▶ **Problem to solve**
Return every line in the entries below where the word "lasting" shows up.

:::::

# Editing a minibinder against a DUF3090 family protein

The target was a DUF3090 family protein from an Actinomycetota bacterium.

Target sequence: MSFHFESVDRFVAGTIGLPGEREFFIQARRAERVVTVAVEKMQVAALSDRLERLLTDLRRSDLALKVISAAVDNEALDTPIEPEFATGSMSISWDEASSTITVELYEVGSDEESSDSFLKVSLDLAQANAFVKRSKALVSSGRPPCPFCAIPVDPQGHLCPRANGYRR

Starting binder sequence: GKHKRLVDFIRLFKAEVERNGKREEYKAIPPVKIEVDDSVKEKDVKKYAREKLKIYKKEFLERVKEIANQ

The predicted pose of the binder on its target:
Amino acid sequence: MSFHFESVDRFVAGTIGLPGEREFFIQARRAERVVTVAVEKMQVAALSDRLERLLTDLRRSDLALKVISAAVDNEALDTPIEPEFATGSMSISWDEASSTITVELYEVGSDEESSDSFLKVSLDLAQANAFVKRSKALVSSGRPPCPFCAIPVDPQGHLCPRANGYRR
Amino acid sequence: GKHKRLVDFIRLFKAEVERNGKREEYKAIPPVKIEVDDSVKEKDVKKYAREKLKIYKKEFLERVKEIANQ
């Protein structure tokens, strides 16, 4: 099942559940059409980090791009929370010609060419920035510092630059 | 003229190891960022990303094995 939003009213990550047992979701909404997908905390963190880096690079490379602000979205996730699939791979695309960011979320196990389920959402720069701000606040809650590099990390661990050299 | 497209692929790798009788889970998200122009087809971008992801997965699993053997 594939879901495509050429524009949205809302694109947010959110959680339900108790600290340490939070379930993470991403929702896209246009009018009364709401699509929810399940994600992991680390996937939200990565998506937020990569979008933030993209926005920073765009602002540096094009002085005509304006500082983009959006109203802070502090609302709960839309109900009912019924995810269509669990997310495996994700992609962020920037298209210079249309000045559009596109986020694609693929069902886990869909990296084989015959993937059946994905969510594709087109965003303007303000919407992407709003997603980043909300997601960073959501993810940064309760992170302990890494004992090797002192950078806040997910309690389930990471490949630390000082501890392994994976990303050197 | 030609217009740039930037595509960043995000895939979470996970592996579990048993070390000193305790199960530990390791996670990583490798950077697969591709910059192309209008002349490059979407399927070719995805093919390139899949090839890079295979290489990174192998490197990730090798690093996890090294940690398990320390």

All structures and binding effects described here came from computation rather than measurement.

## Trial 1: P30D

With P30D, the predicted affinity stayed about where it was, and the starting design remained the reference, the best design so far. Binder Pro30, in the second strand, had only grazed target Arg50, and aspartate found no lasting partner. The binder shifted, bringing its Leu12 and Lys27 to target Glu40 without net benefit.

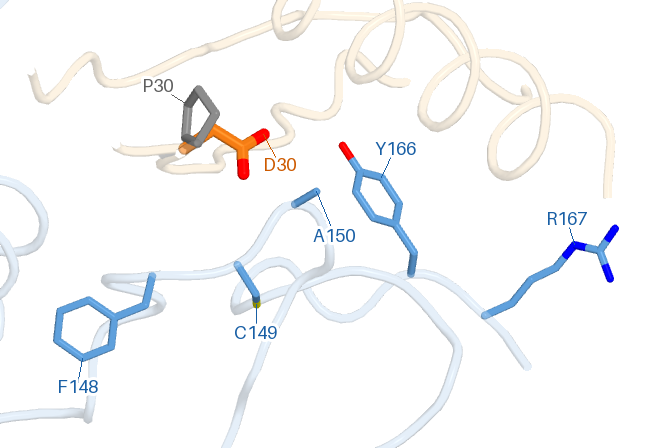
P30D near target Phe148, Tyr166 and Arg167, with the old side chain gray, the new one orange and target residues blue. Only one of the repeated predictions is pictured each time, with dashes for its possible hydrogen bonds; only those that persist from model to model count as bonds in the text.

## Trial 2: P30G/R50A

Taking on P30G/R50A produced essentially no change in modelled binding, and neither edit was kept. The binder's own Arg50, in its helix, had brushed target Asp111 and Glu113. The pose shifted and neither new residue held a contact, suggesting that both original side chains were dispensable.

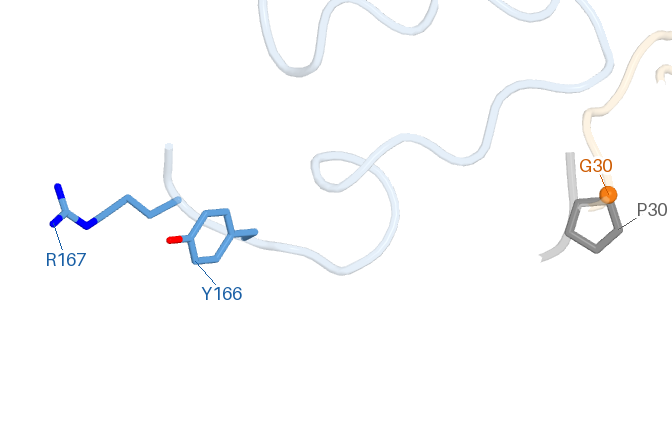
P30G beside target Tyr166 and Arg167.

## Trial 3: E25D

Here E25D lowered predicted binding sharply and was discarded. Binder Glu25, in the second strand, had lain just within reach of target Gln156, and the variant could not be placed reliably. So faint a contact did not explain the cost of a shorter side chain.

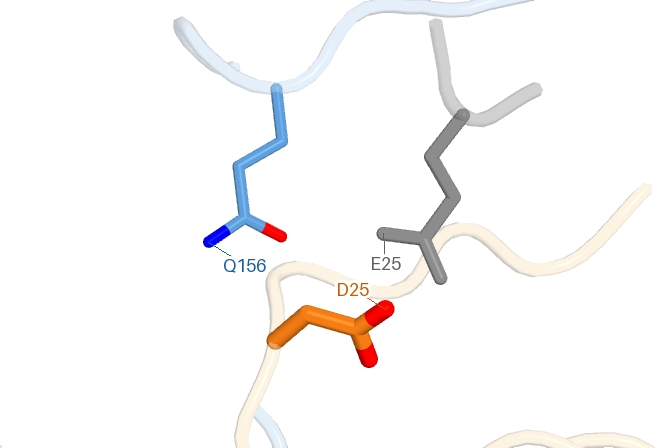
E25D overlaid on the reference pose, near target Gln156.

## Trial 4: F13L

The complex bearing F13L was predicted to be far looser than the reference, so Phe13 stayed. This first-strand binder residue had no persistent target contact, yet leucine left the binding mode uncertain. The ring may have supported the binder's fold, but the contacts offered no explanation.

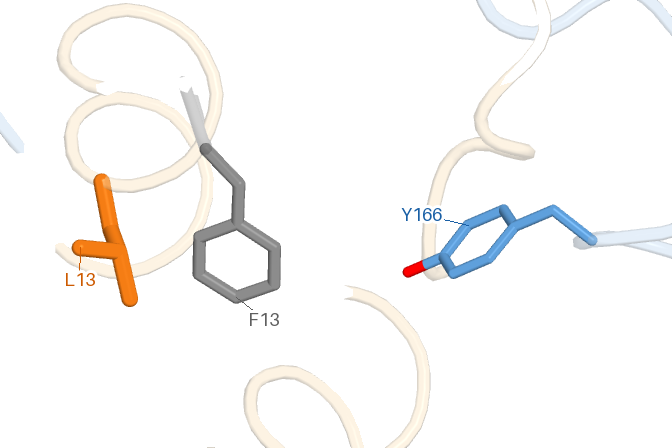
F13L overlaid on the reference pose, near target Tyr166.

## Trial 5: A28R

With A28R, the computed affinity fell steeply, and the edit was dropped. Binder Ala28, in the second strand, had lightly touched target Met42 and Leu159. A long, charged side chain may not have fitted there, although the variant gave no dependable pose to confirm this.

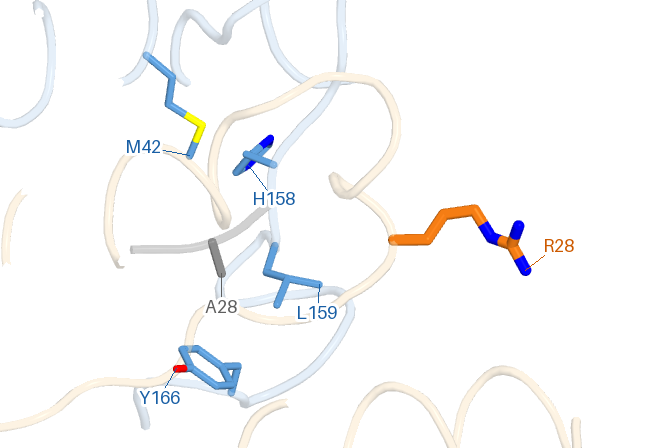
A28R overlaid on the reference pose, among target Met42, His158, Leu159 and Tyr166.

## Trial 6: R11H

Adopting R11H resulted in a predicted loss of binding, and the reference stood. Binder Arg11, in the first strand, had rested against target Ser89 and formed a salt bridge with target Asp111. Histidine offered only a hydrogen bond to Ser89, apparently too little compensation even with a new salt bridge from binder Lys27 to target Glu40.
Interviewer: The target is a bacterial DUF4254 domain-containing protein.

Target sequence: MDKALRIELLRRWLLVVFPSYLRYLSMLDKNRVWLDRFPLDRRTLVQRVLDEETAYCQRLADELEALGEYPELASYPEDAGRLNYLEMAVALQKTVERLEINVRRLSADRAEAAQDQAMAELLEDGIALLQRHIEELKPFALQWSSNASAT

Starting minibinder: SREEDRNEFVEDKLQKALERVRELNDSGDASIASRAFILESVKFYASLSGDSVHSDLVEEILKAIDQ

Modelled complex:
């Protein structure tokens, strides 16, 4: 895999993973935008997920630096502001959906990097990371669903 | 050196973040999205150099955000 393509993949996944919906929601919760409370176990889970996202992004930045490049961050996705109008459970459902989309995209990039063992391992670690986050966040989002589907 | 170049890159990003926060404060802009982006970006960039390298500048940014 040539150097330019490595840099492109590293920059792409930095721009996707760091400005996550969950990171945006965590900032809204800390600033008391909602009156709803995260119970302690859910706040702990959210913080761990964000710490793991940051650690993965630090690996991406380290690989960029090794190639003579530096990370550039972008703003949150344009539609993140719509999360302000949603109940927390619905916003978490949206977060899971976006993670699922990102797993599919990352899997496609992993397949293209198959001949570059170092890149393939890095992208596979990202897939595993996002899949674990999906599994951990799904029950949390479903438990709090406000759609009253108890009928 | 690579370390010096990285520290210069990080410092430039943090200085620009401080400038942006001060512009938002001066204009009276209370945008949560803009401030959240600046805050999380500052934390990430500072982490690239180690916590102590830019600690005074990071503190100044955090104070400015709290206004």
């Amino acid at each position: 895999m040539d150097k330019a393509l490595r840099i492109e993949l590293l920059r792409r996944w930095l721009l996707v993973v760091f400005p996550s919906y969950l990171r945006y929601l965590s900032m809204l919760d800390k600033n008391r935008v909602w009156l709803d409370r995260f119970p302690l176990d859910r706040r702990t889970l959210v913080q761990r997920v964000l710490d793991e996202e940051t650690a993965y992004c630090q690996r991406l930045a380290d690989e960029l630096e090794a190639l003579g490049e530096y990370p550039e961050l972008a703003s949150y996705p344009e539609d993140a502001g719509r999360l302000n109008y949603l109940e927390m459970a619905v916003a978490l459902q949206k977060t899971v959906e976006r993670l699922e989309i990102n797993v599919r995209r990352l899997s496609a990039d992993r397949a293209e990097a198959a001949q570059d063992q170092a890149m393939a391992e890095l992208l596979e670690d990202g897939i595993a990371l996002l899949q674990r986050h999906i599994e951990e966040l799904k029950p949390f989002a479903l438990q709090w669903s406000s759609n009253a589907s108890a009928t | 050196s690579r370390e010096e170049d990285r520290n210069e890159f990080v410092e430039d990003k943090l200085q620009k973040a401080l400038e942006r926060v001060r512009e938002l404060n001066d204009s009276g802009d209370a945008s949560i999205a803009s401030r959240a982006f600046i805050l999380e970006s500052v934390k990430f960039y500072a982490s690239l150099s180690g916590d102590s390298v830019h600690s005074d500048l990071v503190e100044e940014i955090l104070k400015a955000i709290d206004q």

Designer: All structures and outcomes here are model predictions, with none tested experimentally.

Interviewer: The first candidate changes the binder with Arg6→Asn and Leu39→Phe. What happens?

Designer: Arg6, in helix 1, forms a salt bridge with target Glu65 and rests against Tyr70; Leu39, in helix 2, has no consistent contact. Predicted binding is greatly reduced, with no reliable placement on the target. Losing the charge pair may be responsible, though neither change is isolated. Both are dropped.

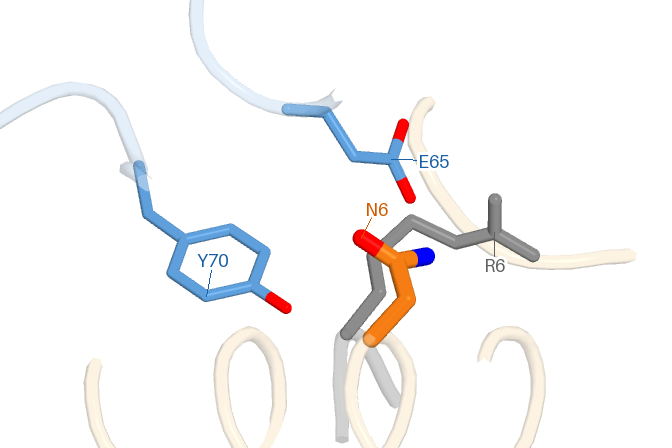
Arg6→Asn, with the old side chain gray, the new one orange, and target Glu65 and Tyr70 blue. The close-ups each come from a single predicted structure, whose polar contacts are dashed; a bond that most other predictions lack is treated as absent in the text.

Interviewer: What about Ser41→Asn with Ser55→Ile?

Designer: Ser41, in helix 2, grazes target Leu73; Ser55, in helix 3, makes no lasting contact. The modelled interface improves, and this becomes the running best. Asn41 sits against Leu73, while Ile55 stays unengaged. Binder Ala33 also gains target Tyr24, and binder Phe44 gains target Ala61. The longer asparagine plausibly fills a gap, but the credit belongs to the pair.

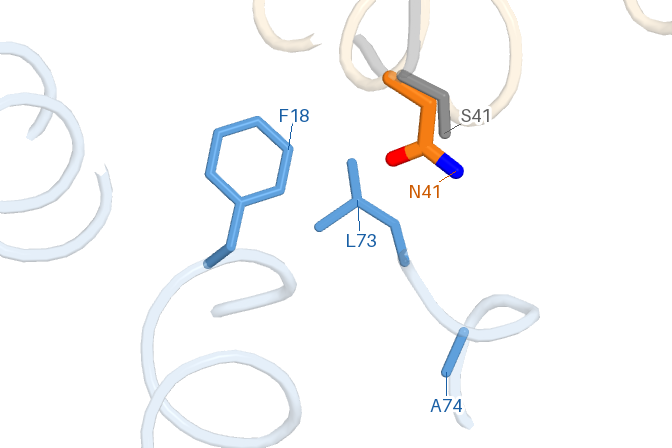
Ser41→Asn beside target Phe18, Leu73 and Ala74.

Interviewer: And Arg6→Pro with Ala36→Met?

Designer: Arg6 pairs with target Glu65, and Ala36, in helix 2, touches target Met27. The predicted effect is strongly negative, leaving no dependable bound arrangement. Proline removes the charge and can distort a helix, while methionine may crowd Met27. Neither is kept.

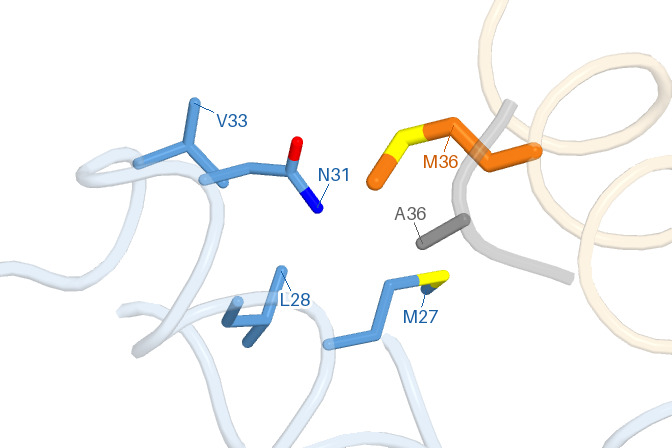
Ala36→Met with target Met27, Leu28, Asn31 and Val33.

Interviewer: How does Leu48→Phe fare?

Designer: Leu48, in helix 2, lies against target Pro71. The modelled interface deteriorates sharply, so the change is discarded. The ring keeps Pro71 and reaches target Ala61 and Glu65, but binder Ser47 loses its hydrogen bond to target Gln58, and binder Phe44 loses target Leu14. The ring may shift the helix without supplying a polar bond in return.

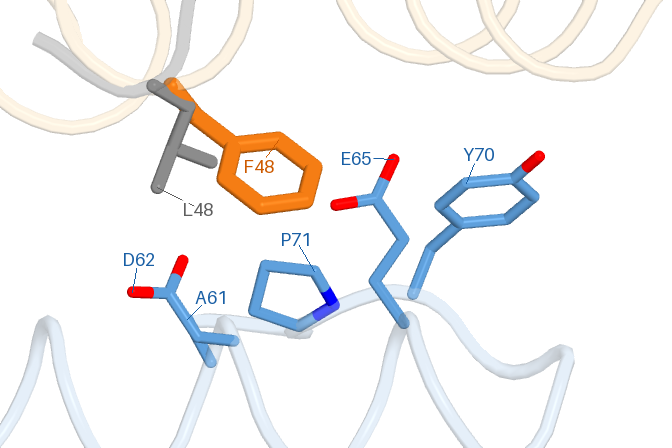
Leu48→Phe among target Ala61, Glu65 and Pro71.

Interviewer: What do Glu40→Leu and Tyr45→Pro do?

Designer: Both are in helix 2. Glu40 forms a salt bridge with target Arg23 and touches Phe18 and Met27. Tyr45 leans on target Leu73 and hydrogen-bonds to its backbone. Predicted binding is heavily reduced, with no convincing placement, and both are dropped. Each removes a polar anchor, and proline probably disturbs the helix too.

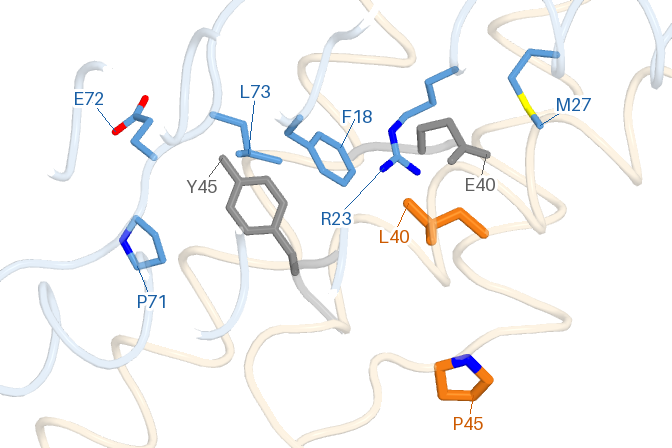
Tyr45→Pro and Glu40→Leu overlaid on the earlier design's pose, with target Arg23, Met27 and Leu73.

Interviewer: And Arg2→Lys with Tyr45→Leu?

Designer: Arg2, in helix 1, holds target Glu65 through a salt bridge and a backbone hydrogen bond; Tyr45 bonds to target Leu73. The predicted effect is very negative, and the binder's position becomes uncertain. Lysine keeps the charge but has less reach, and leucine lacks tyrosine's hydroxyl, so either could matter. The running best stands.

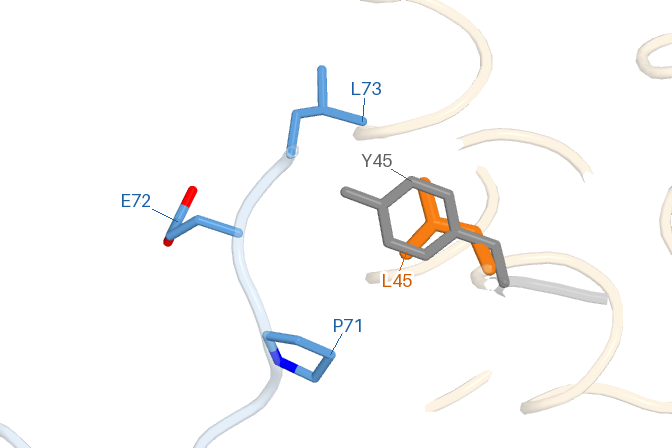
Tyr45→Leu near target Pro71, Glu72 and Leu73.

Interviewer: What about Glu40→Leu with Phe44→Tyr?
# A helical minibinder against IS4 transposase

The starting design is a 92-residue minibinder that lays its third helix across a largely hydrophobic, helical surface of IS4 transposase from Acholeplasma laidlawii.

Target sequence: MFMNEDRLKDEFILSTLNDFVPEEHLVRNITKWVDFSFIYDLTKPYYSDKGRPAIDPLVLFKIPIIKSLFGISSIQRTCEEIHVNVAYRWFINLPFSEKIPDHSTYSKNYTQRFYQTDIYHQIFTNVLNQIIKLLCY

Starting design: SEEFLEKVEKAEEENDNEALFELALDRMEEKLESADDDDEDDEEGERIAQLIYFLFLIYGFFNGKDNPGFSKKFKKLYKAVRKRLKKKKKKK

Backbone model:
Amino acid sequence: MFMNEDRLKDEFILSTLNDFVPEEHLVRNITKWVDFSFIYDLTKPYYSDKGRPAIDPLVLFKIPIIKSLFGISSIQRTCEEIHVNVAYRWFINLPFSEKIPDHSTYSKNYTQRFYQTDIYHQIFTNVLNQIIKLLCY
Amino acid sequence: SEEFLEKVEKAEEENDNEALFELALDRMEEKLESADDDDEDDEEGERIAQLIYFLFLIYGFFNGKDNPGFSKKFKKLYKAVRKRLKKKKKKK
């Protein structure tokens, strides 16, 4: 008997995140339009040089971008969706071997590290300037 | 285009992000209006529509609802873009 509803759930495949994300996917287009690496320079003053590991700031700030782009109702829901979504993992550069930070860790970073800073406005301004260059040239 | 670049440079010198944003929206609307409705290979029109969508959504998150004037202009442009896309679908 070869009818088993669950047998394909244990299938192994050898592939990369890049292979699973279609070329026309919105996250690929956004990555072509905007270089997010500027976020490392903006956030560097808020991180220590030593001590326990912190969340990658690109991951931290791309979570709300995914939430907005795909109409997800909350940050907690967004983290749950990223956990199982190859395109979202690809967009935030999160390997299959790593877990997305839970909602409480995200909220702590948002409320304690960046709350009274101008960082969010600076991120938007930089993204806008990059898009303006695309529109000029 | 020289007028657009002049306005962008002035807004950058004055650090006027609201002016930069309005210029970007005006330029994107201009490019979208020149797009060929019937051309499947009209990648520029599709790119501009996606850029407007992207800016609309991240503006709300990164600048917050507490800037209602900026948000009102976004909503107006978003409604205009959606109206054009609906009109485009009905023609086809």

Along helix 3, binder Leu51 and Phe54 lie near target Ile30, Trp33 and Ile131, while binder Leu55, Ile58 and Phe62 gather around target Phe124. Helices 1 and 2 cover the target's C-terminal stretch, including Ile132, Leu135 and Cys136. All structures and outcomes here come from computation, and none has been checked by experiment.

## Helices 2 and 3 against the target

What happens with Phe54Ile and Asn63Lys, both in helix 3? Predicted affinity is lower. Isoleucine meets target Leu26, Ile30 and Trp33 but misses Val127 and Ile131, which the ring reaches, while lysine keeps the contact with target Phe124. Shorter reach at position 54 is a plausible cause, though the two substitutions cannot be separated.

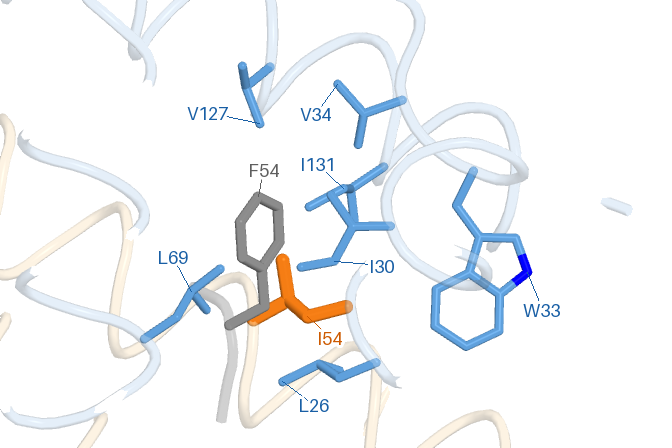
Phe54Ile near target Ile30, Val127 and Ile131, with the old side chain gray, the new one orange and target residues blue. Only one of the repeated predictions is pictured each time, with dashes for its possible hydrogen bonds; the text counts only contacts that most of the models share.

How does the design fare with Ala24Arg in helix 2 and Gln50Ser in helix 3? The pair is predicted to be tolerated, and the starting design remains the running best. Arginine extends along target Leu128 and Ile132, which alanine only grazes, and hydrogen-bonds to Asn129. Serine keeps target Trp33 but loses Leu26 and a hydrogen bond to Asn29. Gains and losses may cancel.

:::::

▶ **Task output**
With P30D, the predicted affinity stayed about where it was, and the starting design remained the reference, the best design so far. Binder Pro30, in the second strand, had only grazed target Arg50, and aspartate found no lasting partner. The binder shifted, bringing its Leu12 and Lys27 to target Glu40 without net benefit.
Designer: Ser41, in helix 2, grazes target Leu73; Ser55, in helix 3, makes no lasting contact. The modelled interface improves, and this becomes the running best. Asn41 sits against Leu73, while Ile55 stays unengaged. Binder Ala33 also gains target Tyr24, and binder Phe44 gains target Ala61. The longer asparagine plausibly fills a gap, but the credit belongs to the pair.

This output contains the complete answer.